July 1, 2014 by Paulie Leave a Comment

A recent change in Exchange online seems to have caused a problem with mail enabled public folders receiving messages from people outside of the organisation. It has never been necessary with Office 365/Exchange Online to give create permissions to the anonymous or default users , you could instead set the mail flow settings of the public folder to allow anonymous access.

You may see the following bounce message when sending to a mail enabled public folder:

Delivery has failed to these recipients or groups:

Your message wasn’t delivered due to a permission or security issue. It may have been rejected by a moderator, the address may only accept email from certain senders, or another restriction may be preventing delivery. For more tips to resolve this issue see DSN code 5.7.1 in Exchange Online. If the problem continues contact your help desk.

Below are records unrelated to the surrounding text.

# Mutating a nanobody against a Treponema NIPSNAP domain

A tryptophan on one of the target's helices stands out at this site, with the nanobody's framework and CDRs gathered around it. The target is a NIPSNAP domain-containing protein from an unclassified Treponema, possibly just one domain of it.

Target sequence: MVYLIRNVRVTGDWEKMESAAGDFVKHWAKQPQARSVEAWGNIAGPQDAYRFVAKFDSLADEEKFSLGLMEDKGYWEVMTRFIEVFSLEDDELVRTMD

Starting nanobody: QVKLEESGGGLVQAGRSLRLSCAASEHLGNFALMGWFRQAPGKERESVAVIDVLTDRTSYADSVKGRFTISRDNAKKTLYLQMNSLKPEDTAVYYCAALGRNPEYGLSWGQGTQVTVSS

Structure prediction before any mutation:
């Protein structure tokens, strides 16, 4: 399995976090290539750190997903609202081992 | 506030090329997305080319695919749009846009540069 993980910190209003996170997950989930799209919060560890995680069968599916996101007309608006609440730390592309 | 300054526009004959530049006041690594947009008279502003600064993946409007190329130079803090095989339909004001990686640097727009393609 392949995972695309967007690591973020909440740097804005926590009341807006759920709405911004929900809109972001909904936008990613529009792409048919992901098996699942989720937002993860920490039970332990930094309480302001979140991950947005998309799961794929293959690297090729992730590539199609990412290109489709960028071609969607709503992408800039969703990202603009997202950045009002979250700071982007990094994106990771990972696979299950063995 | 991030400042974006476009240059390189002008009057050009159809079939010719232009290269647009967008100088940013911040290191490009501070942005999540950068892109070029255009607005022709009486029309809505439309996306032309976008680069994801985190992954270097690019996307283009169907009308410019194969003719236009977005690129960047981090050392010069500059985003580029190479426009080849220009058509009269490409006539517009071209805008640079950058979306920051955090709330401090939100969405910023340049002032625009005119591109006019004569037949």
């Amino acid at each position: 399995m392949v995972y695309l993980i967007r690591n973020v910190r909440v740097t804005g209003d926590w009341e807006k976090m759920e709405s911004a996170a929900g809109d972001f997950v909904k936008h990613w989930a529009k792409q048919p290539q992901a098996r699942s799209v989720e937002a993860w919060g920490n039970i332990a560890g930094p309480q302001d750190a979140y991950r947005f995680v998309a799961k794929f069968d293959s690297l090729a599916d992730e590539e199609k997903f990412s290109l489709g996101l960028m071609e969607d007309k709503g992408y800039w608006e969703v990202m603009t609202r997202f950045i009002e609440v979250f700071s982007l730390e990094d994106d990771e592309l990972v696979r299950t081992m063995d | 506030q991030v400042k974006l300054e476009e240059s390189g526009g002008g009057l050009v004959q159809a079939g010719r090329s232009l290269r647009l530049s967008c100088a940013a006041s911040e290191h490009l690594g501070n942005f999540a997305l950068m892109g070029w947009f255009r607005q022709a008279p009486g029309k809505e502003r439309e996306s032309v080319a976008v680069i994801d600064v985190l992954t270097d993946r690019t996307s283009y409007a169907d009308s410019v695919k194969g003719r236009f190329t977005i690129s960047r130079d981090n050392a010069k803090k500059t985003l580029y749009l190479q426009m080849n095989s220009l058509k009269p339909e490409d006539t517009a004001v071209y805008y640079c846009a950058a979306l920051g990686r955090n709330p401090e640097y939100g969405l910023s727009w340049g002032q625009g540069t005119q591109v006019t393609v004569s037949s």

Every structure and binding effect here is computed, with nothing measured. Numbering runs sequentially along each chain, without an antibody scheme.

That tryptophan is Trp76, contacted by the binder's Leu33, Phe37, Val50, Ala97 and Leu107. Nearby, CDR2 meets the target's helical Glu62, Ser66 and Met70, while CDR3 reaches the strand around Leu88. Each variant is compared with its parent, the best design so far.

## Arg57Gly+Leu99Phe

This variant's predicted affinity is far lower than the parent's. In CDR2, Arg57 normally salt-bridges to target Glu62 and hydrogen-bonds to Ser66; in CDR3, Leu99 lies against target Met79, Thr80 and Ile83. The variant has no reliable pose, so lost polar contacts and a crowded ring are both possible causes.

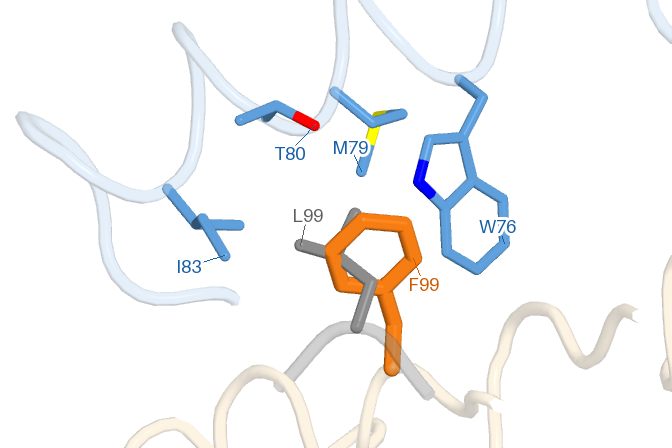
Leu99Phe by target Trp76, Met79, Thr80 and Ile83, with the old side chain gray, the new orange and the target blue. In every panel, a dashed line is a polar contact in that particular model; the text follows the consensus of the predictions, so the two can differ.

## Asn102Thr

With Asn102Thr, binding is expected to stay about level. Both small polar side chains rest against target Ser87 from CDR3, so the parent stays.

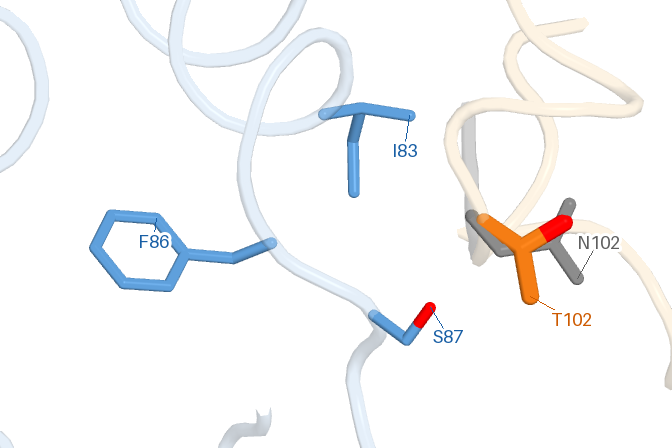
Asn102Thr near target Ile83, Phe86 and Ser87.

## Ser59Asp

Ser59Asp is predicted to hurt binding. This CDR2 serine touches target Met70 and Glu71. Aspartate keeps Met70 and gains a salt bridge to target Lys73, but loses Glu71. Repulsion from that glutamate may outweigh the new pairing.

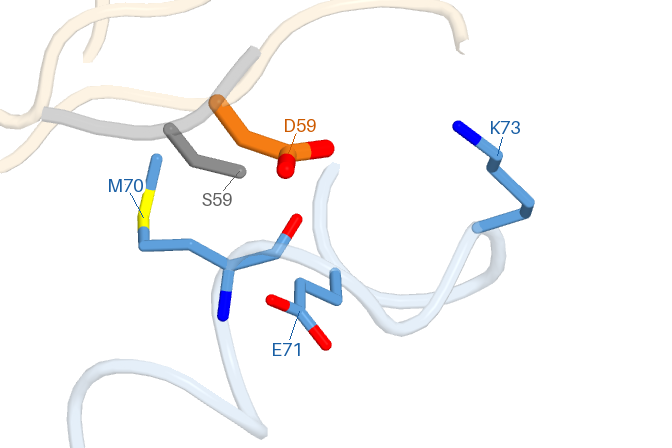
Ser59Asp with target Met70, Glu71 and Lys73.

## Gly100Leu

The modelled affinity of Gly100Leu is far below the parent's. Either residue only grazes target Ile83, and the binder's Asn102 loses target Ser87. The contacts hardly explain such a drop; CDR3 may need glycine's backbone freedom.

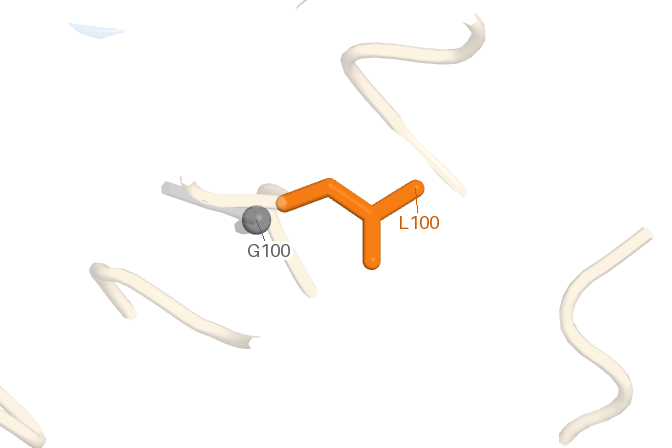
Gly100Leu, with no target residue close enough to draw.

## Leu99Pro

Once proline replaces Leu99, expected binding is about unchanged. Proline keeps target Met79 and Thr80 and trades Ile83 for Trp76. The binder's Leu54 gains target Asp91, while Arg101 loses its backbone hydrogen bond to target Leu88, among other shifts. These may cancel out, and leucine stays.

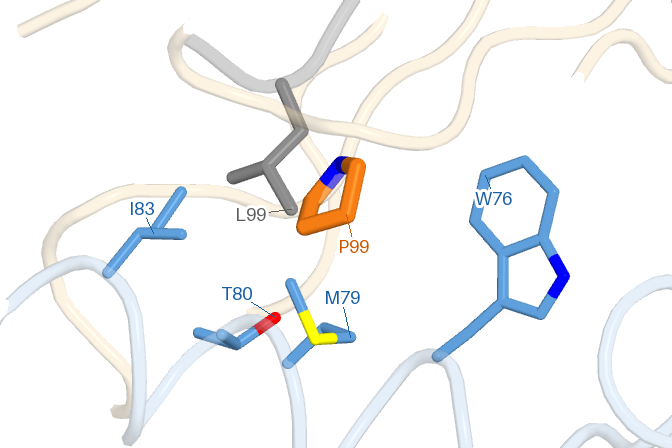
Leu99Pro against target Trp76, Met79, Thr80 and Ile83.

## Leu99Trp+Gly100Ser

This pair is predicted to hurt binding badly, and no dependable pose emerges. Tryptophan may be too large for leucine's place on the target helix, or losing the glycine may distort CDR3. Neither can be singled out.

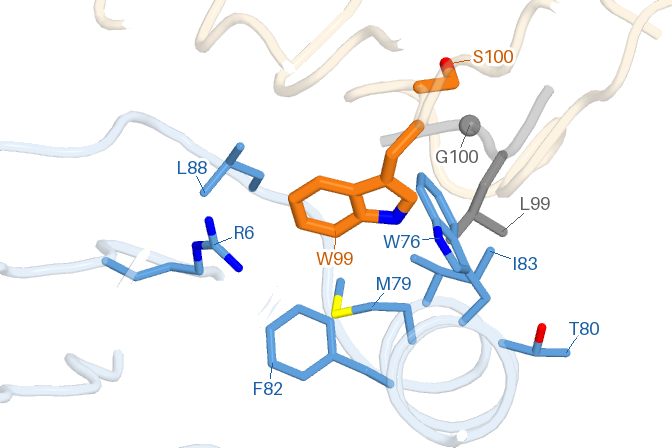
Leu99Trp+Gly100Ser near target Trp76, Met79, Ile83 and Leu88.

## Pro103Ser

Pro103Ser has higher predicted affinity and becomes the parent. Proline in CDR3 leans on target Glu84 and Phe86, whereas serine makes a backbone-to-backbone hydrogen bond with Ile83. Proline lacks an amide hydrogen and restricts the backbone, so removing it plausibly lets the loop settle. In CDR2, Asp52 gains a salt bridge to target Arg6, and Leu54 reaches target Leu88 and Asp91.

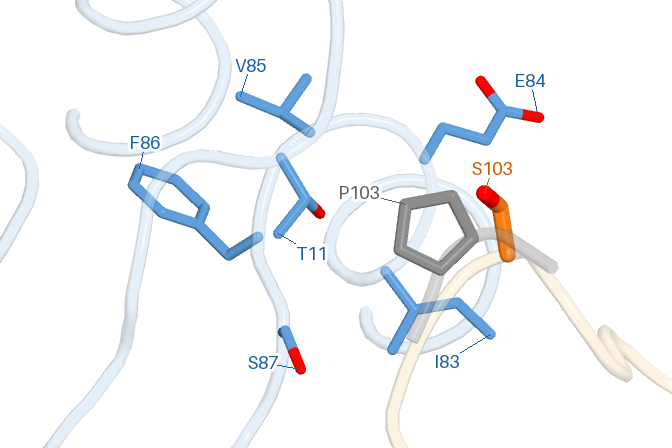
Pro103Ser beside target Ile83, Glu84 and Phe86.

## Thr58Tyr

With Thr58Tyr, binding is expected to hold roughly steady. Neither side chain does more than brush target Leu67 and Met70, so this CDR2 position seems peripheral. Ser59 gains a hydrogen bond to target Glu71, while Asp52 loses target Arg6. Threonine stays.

5.7.1 RESOLVER.RST.AuthRequired; authentication required [Stage: CreateMessage]>’

Of course it is possible and easy to set permissions for the public folder from Outlook to solve this problem, but doing this does not seem to be working for everyone. Some people are reporting success with it, but others not.

Setting the public folder permissions with PowerShell fixes the problem, but I cannot understand why there is a difference.

Setting Offiec 365 Public Folder Permissions with Powershell

In order to fix this problem you have to grant create permissions to anonymous and the default user. The Powershell cmdlet to do this is Add-PublicFolderClientPermission.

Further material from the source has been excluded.